● **EXERCISE BRIEF**:
Type out the complete listing below word for word, without its pictures.

- Opening Delimiter -

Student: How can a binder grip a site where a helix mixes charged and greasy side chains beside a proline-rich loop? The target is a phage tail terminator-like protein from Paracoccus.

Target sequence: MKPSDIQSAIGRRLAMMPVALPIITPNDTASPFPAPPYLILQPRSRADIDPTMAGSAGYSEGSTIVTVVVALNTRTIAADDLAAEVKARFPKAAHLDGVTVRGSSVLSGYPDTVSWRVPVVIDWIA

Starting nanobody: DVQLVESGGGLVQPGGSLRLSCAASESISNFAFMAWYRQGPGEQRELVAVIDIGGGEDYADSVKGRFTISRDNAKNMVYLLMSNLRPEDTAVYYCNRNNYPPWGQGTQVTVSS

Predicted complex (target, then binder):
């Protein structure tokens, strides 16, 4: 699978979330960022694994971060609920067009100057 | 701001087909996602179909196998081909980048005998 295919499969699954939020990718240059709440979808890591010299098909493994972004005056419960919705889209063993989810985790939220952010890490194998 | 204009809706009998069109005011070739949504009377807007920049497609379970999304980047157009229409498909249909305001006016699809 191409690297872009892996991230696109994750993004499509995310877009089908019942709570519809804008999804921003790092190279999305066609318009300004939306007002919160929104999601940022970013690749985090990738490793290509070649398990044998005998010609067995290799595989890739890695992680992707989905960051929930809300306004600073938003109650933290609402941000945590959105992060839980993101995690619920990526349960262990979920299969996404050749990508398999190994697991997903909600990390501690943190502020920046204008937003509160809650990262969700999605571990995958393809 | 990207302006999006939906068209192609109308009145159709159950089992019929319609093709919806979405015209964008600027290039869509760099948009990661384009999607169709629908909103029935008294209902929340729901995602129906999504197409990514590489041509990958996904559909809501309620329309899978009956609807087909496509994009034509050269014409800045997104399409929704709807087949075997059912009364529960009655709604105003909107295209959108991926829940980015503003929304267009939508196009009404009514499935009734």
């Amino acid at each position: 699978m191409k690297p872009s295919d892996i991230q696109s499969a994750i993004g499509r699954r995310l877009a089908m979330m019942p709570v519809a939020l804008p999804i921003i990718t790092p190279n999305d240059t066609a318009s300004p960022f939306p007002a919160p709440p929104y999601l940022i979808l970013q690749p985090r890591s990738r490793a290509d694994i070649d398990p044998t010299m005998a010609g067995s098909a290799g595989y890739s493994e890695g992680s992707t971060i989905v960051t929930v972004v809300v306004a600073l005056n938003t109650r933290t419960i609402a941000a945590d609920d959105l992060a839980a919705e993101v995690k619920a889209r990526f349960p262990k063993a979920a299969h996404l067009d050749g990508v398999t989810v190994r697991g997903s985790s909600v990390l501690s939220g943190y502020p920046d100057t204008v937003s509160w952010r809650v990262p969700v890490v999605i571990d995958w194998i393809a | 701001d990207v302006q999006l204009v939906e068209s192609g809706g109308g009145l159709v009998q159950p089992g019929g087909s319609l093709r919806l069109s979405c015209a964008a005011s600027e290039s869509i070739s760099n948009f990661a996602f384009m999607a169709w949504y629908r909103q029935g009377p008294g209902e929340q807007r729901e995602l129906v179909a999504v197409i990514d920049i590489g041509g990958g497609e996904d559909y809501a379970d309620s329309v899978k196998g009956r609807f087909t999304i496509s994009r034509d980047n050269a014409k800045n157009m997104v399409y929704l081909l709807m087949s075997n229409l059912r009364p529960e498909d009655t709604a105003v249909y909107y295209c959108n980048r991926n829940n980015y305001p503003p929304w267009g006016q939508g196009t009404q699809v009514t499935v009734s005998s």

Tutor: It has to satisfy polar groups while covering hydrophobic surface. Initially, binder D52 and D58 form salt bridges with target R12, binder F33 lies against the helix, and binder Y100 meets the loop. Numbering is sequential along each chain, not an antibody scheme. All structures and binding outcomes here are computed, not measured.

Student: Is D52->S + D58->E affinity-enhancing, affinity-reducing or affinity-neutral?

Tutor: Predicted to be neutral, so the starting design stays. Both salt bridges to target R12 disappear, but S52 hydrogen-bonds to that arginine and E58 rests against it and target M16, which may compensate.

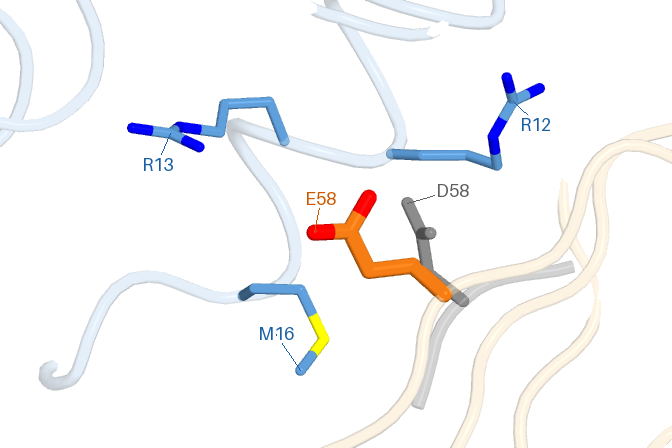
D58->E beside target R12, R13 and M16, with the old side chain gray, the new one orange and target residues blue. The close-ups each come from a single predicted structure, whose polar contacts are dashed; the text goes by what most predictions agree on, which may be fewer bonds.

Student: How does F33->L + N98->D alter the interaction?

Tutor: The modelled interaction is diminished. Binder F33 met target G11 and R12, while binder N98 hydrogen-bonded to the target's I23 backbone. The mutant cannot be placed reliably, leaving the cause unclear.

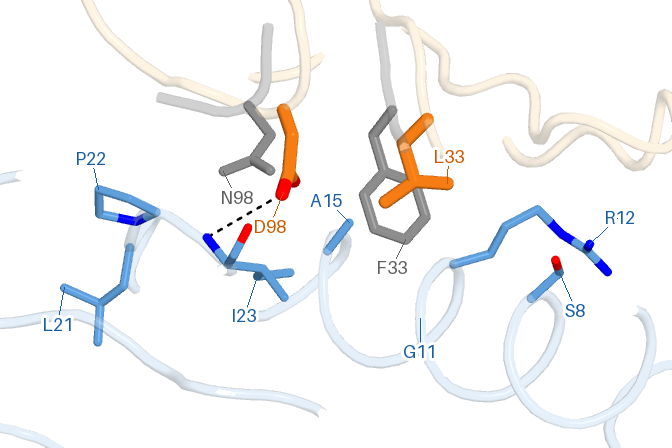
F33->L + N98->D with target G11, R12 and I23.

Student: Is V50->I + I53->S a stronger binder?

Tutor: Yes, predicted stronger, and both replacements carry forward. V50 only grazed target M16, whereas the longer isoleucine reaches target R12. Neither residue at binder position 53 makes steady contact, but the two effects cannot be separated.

- Closing Delimiter -

● **EXPECTED OUTPUT**:
Student: How can a binder grip a site where a helix mixes charged and greasy side chains beside a proline-rich loop? The target is a phage tail terminator-like protein from Paracoccus.

Target sequence: MKPSDIQSAIGRRLAMMPVALPIITPNDTASPFPAPPYLILQPRSRADIDPTMAGSAGYSEGSTIVTVVVALNTRTIAADDLAAEVKARFPKAAHLDGVTVRGSSVLSGYPDTVSWRVPVVIDWIA

Starting nanobody: DVQLVESGGGLVQPGGSLRLSCAASESISNFAFMAWYRQGPGEQRELVAVIDIGGGEDYADSVKGRFTISRDNAKNMVYLLMSNLRPEDTAVYYCNRNNYPPWGQGTQVTVSS

Predicted complex (target, then binder):
């Protein structure tokens, strides 16, 4: 699978979330960022694994971060609920067009100057 | 701001087909996602179909196998081909980048005998 295919499969699954939020990718240059709440979808890591010299098909493994972004005056419960919705889209063993989810985790939220952010890490194998 | 204009809706009998069109005011070739949504009377807007920049497609379970999304980047157009229409498909249909305001006016699809 191409690297872009892996991230696109994750993004499509995310877009089908019942709570519809804008999804921003790092190279999305066609318009300004939306007002919160929104999601940022970013690749985090990738490793290509070649398990044998005998010609067995290799595989890739890695992680992707989905960051929930809300306004600073938003109650933290609402941000945590959105992060839980993101995690619920990526349960262990979920299969996404050749990508398999190994697991997903909600990390501690943190502020920046204008937003509160809650990262969700999605571990995958393809 | 990207302006999006939906068209192609109308009145159709159950089992019929319609093709919806979405015209964008600027290039869509760099948009990661384009999607169709629908909103029935008294209902929340729901995602129906999504197409990514590489041509990958996904559909809501309620329309899978009956609807087909496509994009034509050269014409800045997104399409929704709807087949075997059912009364529960009655709604105003909107295209959108991926829940980015503003929304267009939508196009009404009514499935009734």
């Amino acid at each position: 699978m191409k690297p872009s295919d892996i991230q696109s499969a994750i993004g499509r699954r995310l877009a089908m979330m019942p709570v519809a939020l804008p999804i921003i990718t790092p190279n999305d240059t066609a318009s300004p960022f939306p007002a919160p709440p929104y999601l940022i979808l970013q690749p985090r890591s990738r490793a290509d694994i070649d398990p044998t010299m005998a010609g067995s098909a290799g595989y890739s493994e890695g992680s992707t971060i989905v960051t929930v972004v809300v306004a600073l005056n938003t109650r933290t419960i609402a941000a945590d609920d959105l992060a839980a919705e993101v995690k619920a889209r990526f349960p262990k063993a979920a299969h996404l067009d050749g990508v398999t989810v190994r697991g997903s985790s909600v990390l501690s939220g943190y502020p920046d100057t204008v937003s509160w952010r809650v990262p969700v890490v999605i571990d995958w194998i393809a | 701001d990207v302006q999006l204009v939906e068209s192609g809706g109308g009145l159709v009998q159950p089992g019929g087909s319609l093709r919806l069109s979405c015209a964008a005011s600027e290039s869509i070739s760099n948009f990661a996602f384009m999607a169709w949504y629908r909103q029935g009377p008294g209902e929340q807007r729901e995602l129906v179909a999504v197409i990514d920049i590489g041509g990958g497609e996904d559909y809501a379970d309620s329309v899978k196998g009956r609807f087909t999304i496509s994009r034509d980047n050269a014409k800045n157009m997104v399409y929704l081909l709807m087949s075997n229409l059912r009364p529960e498909d009655t709604a105003v249909y909107y295209c959108n980048r991926n829940n980015y305001p503003p929304w267009g006016q939508g196009t009404q699809v009514t499935v009734s005998s």

Tutor: It has to satisfy polar groups while covering hydrophobic surface. Initially, binder D52 and D58 form salt bridges with target R12, binder F33 lies against the helix, and binder Y100 meets the loop. Numbering is sequential along each chain, not an antibody scheme. All structures and binding outcomes here are computed, not measured.

Student: Is D52->S + D58->E affinity-enhancing, affinity-reducing or affinity-neutral?

Tutor: Predicted to be neutral, so the starting design stays. Both salt bridges to target R12 disappear, but S52 hydrogen-bonds to that arginine and E58 rests against it and target M16, which may compensate.

D58->E beside target R12, R13 and M16, with the old side chain gray, the new one orange and target residues blue. The close-ups each come from a single predicted structure, whose polar contacts are dashed; the text goes by what most predictions agree on, which may be fewer bonds.

Student: How does F33->L + N98->D alter the interaction?

Tutor: The modelled interaction is diminished. Binder F33 met target G11 and R12, while binder N98 hydrogen-bonded to the target's I23 backbone. The mutant cannot be placed reliably, leaving the cause unclear.

F33->L + N98->D with target G11, R12 and I23.

Student: Is V50->I + I53->S a stronger binder?

Tutor: Yes, predicted stronger, and both replacements carry forward. V50 only grazed target M16, whereas the longer isoleucine reaches target R12. Neither residue at binder position 53 makes steady contact, but the two effects cannot be separated.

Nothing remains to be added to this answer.